Each line of the data must reappear exactly in your answer, with no images included.
(DATA FOR THIS TASK)
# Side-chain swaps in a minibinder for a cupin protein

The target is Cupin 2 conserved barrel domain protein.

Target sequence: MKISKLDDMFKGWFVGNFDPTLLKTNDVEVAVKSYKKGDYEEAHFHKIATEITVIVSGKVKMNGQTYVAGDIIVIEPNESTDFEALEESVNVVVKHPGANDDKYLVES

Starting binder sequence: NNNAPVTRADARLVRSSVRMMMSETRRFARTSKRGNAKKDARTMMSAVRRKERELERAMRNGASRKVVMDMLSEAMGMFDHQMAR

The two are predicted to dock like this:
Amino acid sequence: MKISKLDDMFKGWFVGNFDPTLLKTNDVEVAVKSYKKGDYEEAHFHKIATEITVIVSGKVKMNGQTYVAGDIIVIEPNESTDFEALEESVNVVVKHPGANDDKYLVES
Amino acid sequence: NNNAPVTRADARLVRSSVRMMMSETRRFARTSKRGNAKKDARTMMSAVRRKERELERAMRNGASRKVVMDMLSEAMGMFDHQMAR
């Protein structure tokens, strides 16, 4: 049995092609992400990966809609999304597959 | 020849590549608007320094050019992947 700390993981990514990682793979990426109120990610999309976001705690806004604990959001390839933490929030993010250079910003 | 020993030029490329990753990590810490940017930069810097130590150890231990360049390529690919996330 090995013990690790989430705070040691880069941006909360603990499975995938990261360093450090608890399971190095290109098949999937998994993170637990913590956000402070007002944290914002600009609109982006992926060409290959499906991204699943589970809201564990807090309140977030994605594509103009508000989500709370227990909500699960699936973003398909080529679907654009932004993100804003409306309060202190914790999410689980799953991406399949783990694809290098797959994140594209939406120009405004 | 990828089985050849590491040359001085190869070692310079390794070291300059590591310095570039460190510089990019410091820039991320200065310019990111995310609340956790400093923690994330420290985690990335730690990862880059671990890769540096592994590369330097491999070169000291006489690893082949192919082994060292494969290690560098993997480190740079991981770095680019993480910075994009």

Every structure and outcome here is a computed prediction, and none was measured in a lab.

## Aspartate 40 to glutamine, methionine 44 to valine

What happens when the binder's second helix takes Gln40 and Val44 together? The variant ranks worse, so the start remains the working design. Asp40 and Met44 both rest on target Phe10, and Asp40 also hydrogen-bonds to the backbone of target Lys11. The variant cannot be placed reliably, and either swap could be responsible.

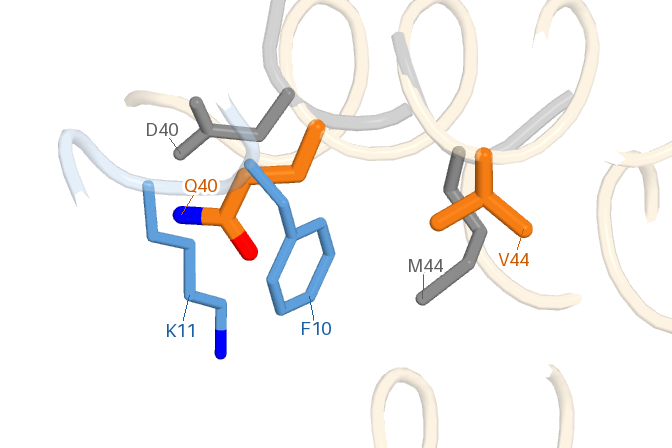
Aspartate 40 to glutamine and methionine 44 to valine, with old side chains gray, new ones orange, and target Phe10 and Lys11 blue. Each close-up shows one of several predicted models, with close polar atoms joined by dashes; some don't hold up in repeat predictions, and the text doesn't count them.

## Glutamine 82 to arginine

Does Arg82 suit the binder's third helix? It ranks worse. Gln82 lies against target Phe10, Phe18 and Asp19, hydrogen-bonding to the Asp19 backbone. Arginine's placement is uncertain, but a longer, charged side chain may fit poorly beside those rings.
(End DATA FOR THIS TASK)
● **WRITTEN SOLUTION**
# Side-chain swaps in a minibinder for a cupin protein

The target is Cupin 2 conserved barrel domain protein.

Target sequence: MKISKLDDMFKGWFVGNFDPTLLKTNDVEVAVKSYKKGDYEEAHFHKIATEITVIVSGKVKMNGQTYVAGDIIVIEPNESTDFEALEESVNVVVKHPGANDDKYLVES

Starting binder sequence: NNNAPVTRADARLVRSSVRMMMSETRRFARTSKRGNAKKDARTMMSAVRRKERELERAMRNGASRKVVMDMLSEAMGMFDHQMAR

The two are predicted to dock like this:
Amino acid sequence: MKISKLDDMFKGWFVGNFDPTLLKTNDVEVAVKSYKKGDYEEAHFHKIATEITVIVSGKVKMNGQTYVAGDIIVIEPNESTDFEALEESVNVVVKHPGANDDKYLVES
Amino acid sequence: NNNAPVTRADARLVRSSVRMMMSETRRFARTSKRGNAKKDARTMMSAVRRKERELERAMRNGASRKVVMDMLSEAMGMFDHQMAR
């Protein structure tokens, strides 16, 4: 049995092609992400990966809609999304597959 | 020849590549608007320094050019992947 700390993981990514990682793979990426109120990610999309976001705690806004604990959001390839933490929030993010250079910003 | 020993030029490329990753990590810490940017930069810097130590150890231990360049390529690919996330 090995013990690790989430705070040691880069941006909360603990499975995938990261360093450090608890399971190095290109098949999937998994993170637990913590956000402070007002944290914002600009609109982006992926060409290959499906991204699943589970809201564990807090309140977030994605594509103009508000989500709370227990909500699960699936973003398909080529679907654009932004993100804003409306309060202190914790999410689980799953991406399949783990694809290098797959994140594209939406120009405004 | 990828089985050849590491040359001085190869070692310079390794070291300059590591310095570039460190510089990019410091820039991320200065310019990111995310609340956790400093923690994330420290985690990335730690990862880059671990890769540096592994590369330097491999070169000291006489690893082949192919082994060292494969290690560098993997480190740079991981770095680019993480910075994009």

Every structure and outcome here is a computed prediction, and none was measured in a lab.

## Aspartate 40 to glutamine, methionine 44 to valine

What happens when the binder's second helix takes Gln40 and Val44 together? The variant ranks worse, so the start remains the working design. Asp40 and Met44 both rest on target Phe10, and Asp40 also hydrogen-bonds to the backbone of target Lys11. The variant cannot be placed reliably, and either swap could be responsible.

Aspartate 40 to glutamine and methionine 44 to valine, with old side chains gray, new ones orange, and target Phe10 and Lys11 blue. Each close-up shows one of several predicted models, with close polar atoms joined by dashes; some don't hold up in repeat predictions, and the text doesn't count them.

## Glutamine 82 to arginine

Does Arg82 suit the binder's third helix? It ranks worse. Gln82 lies against target Phe10, Phe18 and Asp19, hydrogen-bonding to the Asp19 backbone. Arginine's placement is uncertain, but a longer, charged side chain may fit poorly beside those rings.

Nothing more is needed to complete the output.